## WHAT TO WORK ON
Please give back, word for word, only the lines starting at the one containing "VH R100->S amid target V46, E47, C52 and L77." and ending at the one containing "VH L99->M beside target A76 and L77." within the material below.

## SOURCE MATERIAL
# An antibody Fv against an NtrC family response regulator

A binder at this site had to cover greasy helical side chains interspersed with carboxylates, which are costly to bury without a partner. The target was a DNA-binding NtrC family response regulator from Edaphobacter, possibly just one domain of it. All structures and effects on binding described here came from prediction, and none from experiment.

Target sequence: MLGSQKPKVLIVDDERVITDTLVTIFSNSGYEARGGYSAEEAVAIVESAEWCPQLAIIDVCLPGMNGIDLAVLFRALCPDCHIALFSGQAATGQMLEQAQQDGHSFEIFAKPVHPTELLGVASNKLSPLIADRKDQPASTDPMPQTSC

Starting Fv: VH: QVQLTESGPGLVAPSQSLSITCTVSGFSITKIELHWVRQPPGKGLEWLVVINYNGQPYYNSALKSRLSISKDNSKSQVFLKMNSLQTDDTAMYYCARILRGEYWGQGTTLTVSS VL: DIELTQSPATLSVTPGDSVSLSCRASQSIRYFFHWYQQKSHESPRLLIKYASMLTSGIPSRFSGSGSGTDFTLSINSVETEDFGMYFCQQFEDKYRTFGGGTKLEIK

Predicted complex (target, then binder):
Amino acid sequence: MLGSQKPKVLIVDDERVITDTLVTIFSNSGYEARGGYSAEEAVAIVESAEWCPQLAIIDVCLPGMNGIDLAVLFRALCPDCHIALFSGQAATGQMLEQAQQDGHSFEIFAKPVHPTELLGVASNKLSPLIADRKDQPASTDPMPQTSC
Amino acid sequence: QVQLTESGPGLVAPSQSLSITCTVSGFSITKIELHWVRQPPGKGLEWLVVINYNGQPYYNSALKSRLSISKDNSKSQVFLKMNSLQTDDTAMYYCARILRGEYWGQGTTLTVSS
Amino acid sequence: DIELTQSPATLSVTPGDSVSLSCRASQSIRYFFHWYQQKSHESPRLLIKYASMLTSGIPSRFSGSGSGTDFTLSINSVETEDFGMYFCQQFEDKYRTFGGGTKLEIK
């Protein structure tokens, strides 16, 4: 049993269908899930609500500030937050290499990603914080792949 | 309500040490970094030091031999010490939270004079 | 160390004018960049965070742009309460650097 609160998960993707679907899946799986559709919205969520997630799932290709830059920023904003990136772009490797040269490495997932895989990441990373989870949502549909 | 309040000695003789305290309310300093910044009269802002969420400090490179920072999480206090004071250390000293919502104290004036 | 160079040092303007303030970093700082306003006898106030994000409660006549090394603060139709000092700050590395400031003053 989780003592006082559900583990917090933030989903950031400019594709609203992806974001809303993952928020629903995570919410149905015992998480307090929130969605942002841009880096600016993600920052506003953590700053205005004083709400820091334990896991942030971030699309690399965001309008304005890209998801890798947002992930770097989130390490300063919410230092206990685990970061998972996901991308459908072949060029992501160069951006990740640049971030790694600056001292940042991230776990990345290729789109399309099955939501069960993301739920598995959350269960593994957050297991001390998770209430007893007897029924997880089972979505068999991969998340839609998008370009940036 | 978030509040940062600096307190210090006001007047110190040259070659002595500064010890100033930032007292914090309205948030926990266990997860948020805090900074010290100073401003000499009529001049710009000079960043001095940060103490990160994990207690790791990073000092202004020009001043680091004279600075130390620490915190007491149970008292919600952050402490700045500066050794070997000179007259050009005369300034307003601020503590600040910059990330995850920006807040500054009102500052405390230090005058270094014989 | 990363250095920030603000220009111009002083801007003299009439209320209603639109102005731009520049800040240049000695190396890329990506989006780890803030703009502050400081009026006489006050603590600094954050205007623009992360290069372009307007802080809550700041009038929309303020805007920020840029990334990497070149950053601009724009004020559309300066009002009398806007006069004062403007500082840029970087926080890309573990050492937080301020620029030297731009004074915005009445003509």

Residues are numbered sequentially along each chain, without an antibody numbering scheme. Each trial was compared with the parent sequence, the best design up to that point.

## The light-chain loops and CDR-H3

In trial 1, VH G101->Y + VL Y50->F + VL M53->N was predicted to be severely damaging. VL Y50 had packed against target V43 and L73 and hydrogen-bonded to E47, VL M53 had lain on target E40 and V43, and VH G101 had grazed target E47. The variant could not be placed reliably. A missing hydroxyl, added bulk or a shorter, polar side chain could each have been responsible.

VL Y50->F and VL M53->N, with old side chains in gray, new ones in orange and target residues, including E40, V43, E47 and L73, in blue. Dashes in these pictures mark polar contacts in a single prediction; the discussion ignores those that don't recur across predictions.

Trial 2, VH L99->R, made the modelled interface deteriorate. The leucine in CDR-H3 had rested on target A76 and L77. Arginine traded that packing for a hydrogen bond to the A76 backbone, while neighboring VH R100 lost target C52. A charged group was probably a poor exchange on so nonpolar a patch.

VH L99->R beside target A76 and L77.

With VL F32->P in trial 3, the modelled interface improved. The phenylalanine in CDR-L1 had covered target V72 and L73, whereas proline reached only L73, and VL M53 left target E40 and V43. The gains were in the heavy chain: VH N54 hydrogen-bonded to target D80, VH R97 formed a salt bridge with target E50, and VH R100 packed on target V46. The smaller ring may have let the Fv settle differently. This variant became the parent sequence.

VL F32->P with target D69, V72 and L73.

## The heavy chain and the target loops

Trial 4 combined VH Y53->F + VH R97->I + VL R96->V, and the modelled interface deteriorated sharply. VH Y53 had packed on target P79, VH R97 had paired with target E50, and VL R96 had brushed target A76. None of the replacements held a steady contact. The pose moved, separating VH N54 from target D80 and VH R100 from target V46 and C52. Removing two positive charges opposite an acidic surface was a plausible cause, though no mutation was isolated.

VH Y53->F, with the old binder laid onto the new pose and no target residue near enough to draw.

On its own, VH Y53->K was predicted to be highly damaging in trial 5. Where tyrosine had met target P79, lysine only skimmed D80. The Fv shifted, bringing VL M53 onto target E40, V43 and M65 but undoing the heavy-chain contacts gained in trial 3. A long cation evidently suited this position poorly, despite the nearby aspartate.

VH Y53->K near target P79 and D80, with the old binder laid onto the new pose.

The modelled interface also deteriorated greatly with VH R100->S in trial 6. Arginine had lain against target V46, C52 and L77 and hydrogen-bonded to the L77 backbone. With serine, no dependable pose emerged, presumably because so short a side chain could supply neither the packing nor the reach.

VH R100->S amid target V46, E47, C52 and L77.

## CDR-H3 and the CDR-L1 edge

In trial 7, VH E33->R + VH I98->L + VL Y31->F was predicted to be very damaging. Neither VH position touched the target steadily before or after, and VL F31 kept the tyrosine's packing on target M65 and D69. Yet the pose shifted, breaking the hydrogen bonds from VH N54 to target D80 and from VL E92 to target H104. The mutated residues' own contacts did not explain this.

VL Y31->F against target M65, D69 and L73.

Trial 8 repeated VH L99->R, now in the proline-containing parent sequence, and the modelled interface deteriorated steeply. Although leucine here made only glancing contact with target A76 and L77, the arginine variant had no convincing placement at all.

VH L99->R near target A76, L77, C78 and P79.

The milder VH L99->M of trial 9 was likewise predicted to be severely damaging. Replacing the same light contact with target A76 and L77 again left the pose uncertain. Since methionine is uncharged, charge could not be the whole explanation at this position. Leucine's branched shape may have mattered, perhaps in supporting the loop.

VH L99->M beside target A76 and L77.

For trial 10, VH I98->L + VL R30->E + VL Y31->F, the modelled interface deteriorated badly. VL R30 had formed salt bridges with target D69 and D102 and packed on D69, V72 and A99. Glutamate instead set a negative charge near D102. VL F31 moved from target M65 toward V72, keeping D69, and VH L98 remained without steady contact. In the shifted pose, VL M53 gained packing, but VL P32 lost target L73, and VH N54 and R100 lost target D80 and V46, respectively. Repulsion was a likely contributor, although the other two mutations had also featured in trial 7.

## OUTPUT OF THE TASK
VH R100->S amid target V46, E47, C52 and L77.

## CDR-H3 and the CDR-L1 edge

In trial 7, VH E33->R + VH I98->L + VL Y31->F was predicted to be very damaging. Neither VH position touched the target steadily before or after, and VL F31 kept the tyrosine's packing on target M65 and D69. Yet the pose shifted, breaking the hydrogen bonds from VH N54 to target D80 and from VL E92 to target H104. The mutated residues' own contacts did not explain this.

VL Y31->F against target M65, D69 and L73.

Trial 8 repeated VH L99->R, now in the proline-containing parent sequence, and the modelled interface deteriorated steeply. Although leucine here made only glancing contact with target A76 and L77, the arginine variant had no convincing placement at all.

VH L99->R near target A76, L77, C78 and P79.

The milder VH L99->M of trial 9 was likewise predicted to be severely damaging. Replacing the same light contact with target A76 and L77 again left the pose uncertain. Since methionine is uncharged, charge could not be the whole explanation at this position. Leucine's branched shape may have mattered, perhaps in supporting the loop.

VH L99->M beside target A76 and L77.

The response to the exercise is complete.